A model that has just written HTML and CSS thinks in HTML and CSS. It sees classes, grids, breakpoints, containers, and margins. That is useful. But it is a fundamentally different mode from “seeing”.
The screenshot as counterpart is a completely different observation space.
Suddenly, the question is no longer whether align-items is syntactically correct. It is whether the language switch visually sticks to the wrong edge. Whether the image feels too heavy. Whether the spacing looks accidental. Whether the hierarchy works. Whether something simply breaks on mobile.
And in my experience, LLMs have become not too bad at judging visual consistency in such screenshots, which makes them very helpful counterparts in website development. In the first step, the AI works on the code and produces a renderable result without technical errors. Then it receives a screenshot and switches into counterpart mode. The visual inspection produces very different results around alignment, spacing, and visual consistency. It provides a different angle on optimization than the technical code view alone.
As a result, this has become an antagonistic pattern in frontend development that I am very fond of, especially because it means I only rarely have to “push CSS pixels around” anymore. That was never my favorite activity.
The Art Is Finding the Right Counterpart
The more I work with LLMs, the more often I now ask myself:
What could be a good antagonist, a counterpart, that improves the result of this task?
For code, that can be a test author who only specifies behavior. Or a reviewer who only looks for risks. Or a security check that explicitly focuses on exploits.

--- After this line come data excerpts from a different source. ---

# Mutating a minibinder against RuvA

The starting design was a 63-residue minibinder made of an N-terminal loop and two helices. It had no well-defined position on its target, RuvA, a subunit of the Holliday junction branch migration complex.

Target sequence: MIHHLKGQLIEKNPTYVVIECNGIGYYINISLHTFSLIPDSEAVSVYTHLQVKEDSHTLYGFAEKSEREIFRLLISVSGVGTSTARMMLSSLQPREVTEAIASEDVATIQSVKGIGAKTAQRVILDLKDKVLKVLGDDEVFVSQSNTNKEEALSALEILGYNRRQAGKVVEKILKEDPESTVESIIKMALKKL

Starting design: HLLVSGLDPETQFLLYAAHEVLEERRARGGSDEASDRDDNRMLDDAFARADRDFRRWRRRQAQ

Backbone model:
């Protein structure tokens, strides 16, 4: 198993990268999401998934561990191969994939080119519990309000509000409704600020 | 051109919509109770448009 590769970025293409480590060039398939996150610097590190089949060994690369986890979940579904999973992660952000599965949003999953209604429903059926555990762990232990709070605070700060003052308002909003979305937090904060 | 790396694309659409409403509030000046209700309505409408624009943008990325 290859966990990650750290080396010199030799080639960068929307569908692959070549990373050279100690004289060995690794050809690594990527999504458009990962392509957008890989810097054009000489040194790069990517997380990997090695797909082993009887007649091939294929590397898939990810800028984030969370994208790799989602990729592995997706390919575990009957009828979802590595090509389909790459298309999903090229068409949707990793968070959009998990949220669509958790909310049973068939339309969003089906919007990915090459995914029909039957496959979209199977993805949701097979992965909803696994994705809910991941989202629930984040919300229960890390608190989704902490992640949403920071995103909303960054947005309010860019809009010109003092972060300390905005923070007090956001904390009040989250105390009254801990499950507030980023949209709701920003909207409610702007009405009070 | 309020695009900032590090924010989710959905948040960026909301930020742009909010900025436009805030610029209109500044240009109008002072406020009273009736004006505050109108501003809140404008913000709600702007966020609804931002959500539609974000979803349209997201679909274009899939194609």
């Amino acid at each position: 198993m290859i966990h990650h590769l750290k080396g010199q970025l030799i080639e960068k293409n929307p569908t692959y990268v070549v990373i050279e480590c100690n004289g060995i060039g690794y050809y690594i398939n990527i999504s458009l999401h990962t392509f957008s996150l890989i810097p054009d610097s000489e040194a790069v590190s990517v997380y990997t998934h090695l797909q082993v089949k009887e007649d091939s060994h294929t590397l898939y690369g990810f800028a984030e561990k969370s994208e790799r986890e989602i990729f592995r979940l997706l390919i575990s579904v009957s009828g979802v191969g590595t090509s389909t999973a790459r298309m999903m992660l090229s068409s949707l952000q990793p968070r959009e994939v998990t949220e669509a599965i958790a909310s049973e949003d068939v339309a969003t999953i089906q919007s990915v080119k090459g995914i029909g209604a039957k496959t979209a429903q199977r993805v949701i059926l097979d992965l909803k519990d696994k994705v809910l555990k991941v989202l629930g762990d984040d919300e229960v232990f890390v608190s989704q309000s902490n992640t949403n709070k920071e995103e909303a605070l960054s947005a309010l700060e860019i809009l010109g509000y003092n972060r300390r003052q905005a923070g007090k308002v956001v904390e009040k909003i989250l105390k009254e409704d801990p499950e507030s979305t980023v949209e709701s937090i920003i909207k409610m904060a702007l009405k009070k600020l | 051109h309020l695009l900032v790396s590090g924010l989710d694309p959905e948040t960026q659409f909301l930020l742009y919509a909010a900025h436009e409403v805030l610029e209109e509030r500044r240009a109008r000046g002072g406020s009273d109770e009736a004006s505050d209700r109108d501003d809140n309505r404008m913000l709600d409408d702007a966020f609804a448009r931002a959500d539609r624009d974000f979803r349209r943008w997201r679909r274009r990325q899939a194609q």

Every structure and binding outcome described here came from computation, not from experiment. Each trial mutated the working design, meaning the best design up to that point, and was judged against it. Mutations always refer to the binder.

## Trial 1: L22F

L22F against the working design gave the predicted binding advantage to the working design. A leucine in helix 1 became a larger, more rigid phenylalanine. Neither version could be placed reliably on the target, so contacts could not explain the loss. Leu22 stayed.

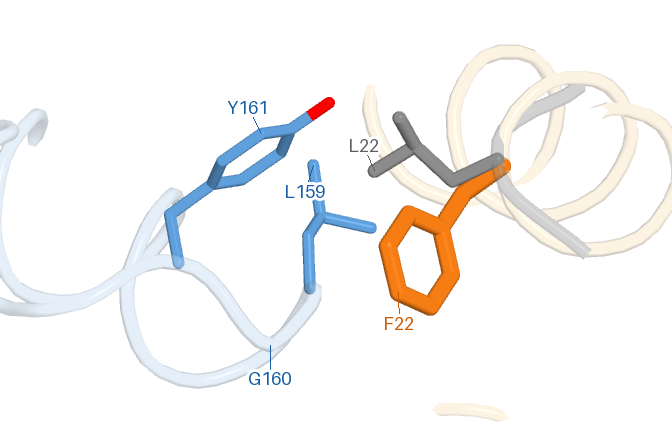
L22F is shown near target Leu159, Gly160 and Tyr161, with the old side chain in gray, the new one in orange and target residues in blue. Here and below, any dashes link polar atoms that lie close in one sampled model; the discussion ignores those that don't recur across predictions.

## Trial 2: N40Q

For writing, it can be an editor who sharpens the thesis. Or a skeptical reader who asks where the text is showing off instead of explaining. Or a source checker who separates experience, plausibility, and verifiable claims.
For frontend work, it can be a screenshot review. For data pipelines, a run with real failure cases. For product decisions, perhaps a cost model or a support perspective.
In practice, this can be the difference between “I use AI” and “I build a usable working process that gives me clean results.”
The Human Remains the Orchestrator
Antagonistic patterns do not make AI work automatically true. A comparator can be wrong. A reviewer can overinflate minor issues. A screenshot can make problems visible and still suggest the wrong priority. Three variants can be worse than one carefully guided variant.
But such patterns make decisions easier to discuss.
I see more alternatives. I see more weaknesses and more perspectives. And that lets me, as a human, decide more precisely which suggestion to follow and which one not to.
That is the real benefit for me: not squeezing intelligence out of a single prompt, but structuring work so that generation, criticism, and verification become separate tasks and make the human decision better and easier.